Among the entries, which lines carry the string "domain"? Copy each of them.
Material provided section start
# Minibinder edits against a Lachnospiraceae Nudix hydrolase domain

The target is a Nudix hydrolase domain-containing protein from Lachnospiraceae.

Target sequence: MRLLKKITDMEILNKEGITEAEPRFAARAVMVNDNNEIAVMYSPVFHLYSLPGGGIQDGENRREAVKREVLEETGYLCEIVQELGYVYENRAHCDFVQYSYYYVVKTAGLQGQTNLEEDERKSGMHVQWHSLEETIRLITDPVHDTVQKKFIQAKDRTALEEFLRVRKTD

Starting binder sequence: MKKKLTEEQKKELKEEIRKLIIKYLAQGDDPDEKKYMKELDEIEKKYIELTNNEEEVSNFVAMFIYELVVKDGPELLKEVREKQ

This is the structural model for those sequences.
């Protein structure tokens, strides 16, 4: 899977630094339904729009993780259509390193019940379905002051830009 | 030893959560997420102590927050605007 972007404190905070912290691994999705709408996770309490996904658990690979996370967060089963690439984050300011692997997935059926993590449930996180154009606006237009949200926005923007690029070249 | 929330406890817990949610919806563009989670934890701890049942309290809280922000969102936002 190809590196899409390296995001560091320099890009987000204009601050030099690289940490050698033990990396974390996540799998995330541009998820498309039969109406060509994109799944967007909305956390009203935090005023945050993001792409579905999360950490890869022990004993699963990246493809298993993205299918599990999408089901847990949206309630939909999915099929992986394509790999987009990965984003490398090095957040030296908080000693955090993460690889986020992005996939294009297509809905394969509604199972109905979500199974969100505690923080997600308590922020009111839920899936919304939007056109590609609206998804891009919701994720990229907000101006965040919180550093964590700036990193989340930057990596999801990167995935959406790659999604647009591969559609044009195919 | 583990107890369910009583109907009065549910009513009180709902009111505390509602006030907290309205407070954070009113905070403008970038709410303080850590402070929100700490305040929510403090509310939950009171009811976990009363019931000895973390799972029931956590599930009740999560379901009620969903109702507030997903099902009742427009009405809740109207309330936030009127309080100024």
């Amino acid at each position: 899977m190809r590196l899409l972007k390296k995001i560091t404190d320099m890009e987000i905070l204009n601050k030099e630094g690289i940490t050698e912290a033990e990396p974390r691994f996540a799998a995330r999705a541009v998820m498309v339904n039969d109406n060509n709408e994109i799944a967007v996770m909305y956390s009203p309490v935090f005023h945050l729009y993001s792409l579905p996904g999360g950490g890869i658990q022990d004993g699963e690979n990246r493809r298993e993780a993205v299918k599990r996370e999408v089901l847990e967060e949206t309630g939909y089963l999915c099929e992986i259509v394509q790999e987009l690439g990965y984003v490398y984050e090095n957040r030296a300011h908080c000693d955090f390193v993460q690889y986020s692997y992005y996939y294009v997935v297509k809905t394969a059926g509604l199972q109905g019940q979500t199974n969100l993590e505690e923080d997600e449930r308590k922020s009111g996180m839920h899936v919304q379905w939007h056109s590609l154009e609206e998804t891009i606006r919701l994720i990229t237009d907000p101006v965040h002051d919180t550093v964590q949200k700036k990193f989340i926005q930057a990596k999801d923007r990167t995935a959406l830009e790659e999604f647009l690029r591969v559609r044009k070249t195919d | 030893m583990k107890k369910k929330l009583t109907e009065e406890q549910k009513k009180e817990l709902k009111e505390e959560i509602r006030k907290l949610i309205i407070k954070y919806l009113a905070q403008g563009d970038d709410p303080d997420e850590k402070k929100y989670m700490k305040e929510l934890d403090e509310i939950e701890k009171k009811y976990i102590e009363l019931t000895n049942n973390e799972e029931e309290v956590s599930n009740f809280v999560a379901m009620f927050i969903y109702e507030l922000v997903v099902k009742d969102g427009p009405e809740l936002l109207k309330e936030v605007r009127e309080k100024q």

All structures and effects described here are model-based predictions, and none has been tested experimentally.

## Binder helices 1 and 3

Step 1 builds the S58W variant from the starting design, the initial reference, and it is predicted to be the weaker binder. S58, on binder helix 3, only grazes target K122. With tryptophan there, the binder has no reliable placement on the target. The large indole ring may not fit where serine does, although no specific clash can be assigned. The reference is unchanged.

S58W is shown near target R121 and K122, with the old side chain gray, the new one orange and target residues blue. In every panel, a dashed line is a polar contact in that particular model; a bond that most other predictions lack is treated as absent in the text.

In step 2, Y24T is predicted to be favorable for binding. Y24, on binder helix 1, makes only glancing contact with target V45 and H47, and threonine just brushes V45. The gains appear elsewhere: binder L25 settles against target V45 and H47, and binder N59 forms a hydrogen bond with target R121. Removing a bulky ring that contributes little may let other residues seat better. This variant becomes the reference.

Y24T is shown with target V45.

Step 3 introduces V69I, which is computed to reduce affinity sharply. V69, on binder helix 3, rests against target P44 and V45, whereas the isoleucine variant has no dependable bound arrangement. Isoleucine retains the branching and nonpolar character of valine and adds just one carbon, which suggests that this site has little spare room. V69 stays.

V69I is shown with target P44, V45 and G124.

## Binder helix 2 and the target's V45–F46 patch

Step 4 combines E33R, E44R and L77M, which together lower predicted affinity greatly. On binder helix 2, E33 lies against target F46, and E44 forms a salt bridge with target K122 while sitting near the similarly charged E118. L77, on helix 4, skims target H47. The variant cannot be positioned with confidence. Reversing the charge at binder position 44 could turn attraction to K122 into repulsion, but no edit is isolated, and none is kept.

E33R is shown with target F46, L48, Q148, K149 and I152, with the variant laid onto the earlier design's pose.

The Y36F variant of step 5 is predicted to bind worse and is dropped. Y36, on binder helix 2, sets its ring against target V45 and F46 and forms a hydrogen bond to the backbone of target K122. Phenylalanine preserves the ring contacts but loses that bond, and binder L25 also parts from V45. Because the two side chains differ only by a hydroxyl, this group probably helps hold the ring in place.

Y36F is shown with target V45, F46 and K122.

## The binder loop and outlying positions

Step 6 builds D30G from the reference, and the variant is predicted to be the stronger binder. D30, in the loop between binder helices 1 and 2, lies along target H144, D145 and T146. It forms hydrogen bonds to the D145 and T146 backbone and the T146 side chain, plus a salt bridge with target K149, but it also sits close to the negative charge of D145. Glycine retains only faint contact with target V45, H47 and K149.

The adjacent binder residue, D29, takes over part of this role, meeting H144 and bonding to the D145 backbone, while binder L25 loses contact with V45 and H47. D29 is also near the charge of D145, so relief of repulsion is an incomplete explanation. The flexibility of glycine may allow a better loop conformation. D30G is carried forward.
Material provided section end
- [Task output]
# Minibinder edits against a Lachnospiraceae Nudix hydrolase domain
The target is a Nudix hydrolase domain-containing protein from Lachnospiraceae.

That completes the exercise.